Problem description -
Transcribe the entries below word for word, beginning at the line with "Close-up of p.Val98Ile" and stopping after the line with "The p.Ile50Pro and"; drop all pictures.

- Opening Delimiter -

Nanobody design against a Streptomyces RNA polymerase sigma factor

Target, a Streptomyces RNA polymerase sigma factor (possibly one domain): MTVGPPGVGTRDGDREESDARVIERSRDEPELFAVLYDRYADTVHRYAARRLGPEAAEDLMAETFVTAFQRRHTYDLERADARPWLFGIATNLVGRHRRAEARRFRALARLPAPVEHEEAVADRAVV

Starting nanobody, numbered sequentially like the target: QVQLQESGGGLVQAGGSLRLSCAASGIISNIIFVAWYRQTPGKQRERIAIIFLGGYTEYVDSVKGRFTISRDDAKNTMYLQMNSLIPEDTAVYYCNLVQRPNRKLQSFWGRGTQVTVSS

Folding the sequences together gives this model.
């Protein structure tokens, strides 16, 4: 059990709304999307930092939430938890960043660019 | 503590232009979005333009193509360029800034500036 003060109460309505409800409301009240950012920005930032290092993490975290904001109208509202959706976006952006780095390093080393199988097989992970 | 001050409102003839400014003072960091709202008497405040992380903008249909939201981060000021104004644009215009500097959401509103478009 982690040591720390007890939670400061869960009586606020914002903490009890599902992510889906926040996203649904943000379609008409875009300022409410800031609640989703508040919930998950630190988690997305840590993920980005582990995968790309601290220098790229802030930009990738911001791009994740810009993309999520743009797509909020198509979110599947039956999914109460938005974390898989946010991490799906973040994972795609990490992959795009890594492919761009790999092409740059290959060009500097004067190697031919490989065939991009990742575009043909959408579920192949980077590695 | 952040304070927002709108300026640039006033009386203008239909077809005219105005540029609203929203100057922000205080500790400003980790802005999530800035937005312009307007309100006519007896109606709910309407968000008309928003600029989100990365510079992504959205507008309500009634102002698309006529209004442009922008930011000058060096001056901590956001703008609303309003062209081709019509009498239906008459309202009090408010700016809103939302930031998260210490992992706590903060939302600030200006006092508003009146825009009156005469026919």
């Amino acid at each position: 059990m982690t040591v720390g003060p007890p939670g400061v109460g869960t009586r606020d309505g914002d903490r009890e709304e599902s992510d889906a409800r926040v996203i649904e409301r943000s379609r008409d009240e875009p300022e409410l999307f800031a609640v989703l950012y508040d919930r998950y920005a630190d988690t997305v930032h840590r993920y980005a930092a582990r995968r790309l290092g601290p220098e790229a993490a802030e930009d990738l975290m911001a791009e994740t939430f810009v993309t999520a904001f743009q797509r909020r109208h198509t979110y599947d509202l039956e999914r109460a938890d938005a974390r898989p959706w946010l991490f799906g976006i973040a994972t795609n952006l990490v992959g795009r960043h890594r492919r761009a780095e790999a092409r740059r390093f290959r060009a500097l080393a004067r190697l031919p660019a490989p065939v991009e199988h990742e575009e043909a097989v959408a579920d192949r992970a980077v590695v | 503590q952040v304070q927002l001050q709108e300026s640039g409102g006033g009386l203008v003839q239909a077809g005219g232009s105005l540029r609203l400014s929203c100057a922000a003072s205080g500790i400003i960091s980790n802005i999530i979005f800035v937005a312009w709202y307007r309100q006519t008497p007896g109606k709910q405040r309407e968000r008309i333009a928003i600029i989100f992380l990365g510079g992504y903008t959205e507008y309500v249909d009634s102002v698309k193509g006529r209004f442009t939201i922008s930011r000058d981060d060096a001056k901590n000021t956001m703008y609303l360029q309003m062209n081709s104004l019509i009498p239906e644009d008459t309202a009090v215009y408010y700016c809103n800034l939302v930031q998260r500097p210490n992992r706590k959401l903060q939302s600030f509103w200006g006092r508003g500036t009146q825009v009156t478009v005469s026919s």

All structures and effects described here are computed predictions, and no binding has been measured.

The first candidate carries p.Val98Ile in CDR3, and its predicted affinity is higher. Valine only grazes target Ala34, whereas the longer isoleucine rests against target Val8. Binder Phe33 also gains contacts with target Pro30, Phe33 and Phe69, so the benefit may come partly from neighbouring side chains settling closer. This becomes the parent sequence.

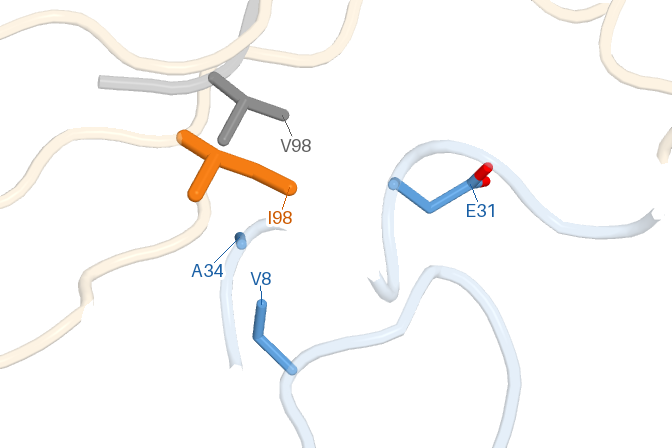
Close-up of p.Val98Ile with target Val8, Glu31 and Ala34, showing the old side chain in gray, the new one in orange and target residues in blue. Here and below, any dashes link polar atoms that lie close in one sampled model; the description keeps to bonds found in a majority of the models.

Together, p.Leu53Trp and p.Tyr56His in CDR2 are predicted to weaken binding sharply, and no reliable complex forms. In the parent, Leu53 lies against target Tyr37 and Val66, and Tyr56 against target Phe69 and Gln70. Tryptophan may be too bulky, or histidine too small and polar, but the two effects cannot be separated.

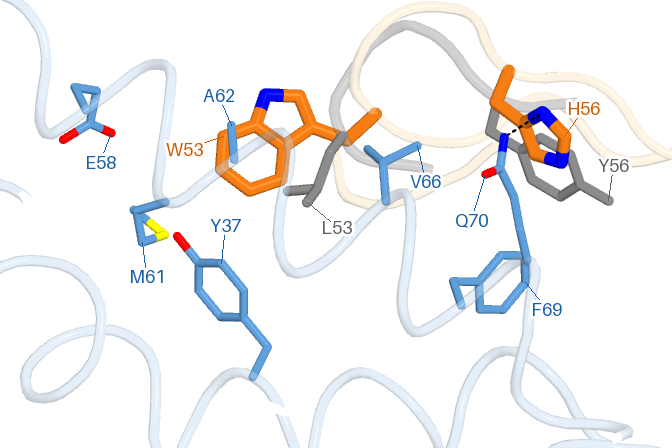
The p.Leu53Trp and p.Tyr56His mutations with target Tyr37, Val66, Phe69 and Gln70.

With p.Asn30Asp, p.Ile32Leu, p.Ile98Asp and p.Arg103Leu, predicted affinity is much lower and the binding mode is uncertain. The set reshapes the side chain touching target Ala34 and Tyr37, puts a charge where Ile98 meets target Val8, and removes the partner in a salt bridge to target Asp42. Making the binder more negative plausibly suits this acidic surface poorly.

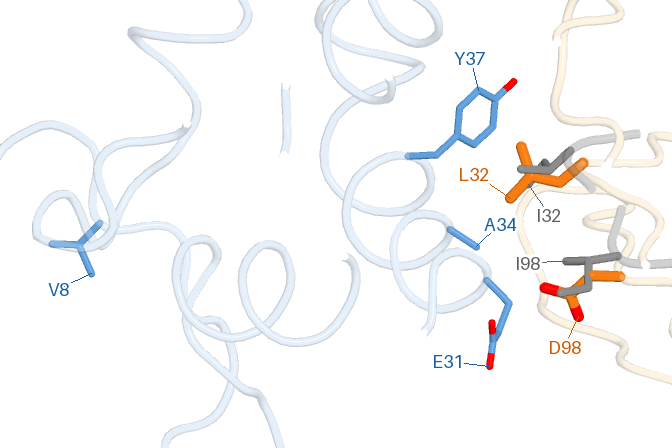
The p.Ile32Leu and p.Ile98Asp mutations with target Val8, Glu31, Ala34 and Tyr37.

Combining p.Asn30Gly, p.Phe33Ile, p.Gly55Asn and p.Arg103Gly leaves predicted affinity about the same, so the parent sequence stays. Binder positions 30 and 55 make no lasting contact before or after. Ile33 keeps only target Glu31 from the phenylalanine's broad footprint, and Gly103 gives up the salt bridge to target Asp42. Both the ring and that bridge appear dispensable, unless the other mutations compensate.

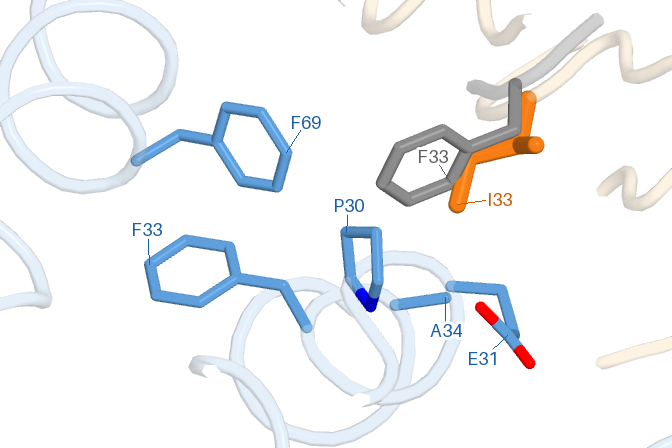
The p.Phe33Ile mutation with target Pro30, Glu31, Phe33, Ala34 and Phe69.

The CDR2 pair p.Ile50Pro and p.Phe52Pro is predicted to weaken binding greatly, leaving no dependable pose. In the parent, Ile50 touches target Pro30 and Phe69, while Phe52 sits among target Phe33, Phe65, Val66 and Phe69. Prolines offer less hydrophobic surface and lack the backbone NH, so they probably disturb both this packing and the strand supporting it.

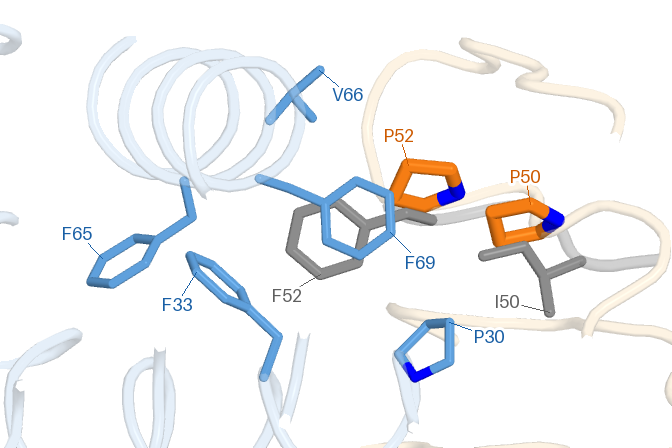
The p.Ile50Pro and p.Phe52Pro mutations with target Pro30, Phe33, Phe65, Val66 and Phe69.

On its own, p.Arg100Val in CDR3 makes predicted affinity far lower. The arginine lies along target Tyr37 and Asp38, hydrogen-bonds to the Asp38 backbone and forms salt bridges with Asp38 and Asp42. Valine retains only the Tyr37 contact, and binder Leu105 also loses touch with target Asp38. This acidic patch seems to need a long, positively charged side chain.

- Closing Delimiter -

Response area -
Close-up of p.Val98Ile with target Val8, Glu31 and Ala34, showing the old side chain in gray, the new one in orange and target residues in blue. Here and below, any dashes link polar atoms that lie close in one sampled model; the description keeps to bonds found in a majority of the models.

Together, p.Leu53Trp and p.Tyr56His in CDR2 are predicted to weaken binding sharply, and no reliable complex forms. In the parent, Leu53 lies against target Tyr37 and Val66, and Tyr56 against target Phe69 and Gln70. Tryptophan may be too bulky, or histidine too small and polar, but the two effects cannot be separated.

The p.Leu53Trp and p.Tyr56His mutations with target Tyr37, Val66, Phe69 and Gln70.

With p.Asn30Asp, p.Ile32Leu, p.Ile98Asp and p.Arg103Leu, predicted affinity is much lower and the binding mode is uncertain. The set reshapes the side chain touching target Ala34 and Tyr37, puts a charge where Ile98 meets target Val8, and removes the partner in a salt bridge to target Asp42. Making the binder more negative plausibly suits this acidic surface poorly.

The p.Ile32Leu and p.Ile98Asp mutations with target Val8, Glu31, Ala34 and Tyr37.

Combining p.Asn30Gly, p.Phe33Ile, p.Gly55Asn and p.Arg103Gly leaves predicted affinity about the same, so the parent sequence stays. Binder positions 30 and 55 make no lasting contact before or after. Ile33 keeps only target Glu31 from the phenylalanine's broad footprint, and Gly103 gives up the salt bridge to target Asp42. Both the ring and that bridge appear dispensable, unless the other mutations compensate.

The p.Phe33Ile mutation with target Pro30, Glu31, Phe33, Ala34 and Phe69.

The CDR2 pair p.Ile50Pro and p.Phe52Pro is predicted to weaken binding greatly, leaving no dependable pose. In the parent, Ile50 touches target Pro30 and Phe69, while Phe52 sits among target Phe33, Phe65, Val66 and Phe69. Prolines offer less hydrophobic surface and lack the backbone NH, so they probably disturb both this packing and the strand supporting it.

The p.Ile50Pro and p.Phe52Pro mutations with target Pro30, Phe33, Phe65, Val66 and Phe69.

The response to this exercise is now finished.